Em áudios, uma liderança indígena relata que têm impedido a entrada de pessoas estranhas nas comunidades, mas lamenta a falta de apoio das instituições. “A situação é grave. Estamos firmes, mas precisamos de apoio da FUNAI e da Polícia Federal. Nos ajudem a divulgar,” pediu o indígena.
Zé Banê, filho do Cacique Siã, afirmou que o povo está sendo afetado pelo consumo de drogas e que alguns já estão associados a organizações criminosas, tornando a situação difícil de combater.
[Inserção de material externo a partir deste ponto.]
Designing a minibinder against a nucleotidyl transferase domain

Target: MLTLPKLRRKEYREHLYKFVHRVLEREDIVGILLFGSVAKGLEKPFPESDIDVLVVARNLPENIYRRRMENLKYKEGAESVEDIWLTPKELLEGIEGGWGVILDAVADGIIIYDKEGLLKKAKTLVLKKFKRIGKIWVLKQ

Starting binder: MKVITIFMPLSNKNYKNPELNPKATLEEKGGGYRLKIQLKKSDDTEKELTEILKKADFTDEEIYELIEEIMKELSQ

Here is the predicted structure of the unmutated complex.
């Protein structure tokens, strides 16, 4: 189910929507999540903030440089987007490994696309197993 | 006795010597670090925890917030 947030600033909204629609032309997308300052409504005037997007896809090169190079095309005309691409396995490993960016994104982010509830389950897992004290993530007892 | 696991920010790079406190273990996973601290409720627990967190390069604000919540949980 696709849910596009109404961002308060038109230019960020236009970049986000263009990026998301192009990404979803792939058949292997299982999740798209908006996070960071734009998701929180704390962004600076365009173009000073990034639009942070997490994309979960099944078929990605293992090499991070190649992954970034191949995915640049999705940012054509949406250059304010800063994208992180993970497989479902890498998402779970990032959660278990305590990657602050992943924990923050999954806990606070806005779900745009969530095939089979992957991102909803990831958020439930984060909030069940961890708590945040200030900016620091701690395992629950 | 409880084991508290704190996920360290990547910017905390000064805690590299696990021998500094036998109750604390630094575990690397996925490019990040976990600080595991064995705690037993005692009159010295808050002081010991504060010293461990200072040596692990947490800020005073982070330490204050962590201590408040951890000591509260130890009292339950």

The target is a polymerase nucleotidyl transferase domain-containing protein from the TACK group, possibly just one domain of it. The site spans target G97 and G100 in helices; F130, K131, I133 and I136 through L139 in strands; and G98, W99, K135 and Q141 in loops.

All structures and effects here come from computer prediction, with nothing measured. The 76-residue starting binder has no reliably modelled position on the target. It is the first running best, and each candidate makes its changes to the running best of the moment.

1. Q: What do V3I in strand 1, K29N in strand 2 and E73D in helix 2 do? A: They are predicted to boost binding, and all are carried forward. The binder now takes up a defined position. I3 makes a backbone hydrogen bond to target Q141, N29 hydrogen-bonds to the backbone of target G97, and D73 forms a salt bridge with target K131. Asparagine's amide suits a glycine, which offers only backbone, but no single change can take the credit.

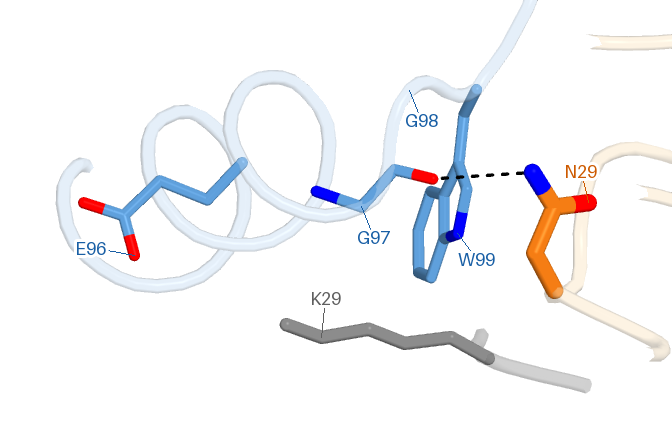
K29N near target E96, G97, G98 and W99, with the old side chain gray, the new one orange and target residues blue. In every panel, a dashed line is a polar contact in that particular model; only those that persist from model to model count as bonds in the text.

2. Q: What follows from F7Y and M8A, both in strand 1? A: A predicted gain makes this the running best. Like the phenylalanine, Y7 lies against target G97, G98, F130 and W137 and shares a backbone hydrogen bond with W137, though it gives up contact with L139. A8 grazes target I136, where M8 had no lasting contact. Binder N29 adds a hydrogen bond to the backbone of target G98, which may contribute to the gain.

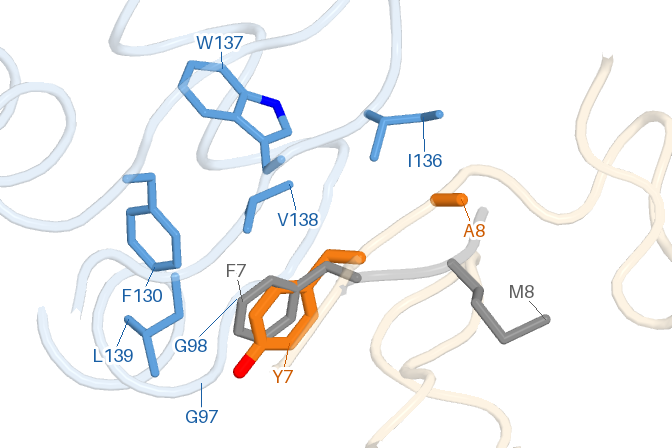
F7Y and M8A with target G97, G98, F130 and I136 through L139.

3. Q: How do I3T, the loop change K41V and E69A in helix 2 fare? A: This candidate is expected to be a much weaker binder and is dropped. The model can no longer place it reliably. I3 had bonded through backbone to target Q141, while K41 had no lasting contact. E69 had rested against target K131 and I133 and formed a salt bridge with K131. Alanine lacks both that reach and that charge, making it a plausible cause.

“Facções criminosas fortes entraram aqui, está fora de controle. Muitas pessoas estão trazendo drogas à noite e fazendo ameaças. Nossa gente está perdida no vício das drogas e do álcool. Sou uma liderança e faço um apelo. Tivemos invasões na Terra Indígena, meu sobrinho foi morto por causa de drogas, filho do vice-prefeito João Barbosa, que levou 42 facadas. Queremos proteger nosso povo. A FUNAI daqui não está resolvendo, é o Elias do partido bolsonarista. Queremos substituição por uma pessoa forte que se preocupe com nosso povo. Peço ajuda, é muito triste ver nosso povo assim. Polícia Federal, venha nos ajudar e acabar com essa situação negativa,” lamentou Zé Banê.
A Terra Indígena Kaxinawá do Baixo Jordão impôs restrições à entrada de pessoas desconhecidas após uma reunião entre lideranças indígenas. Os Huni Kuĩ solicitam que as autoridades no Acre e em Brasília tomem providências urgentes sobre o caso.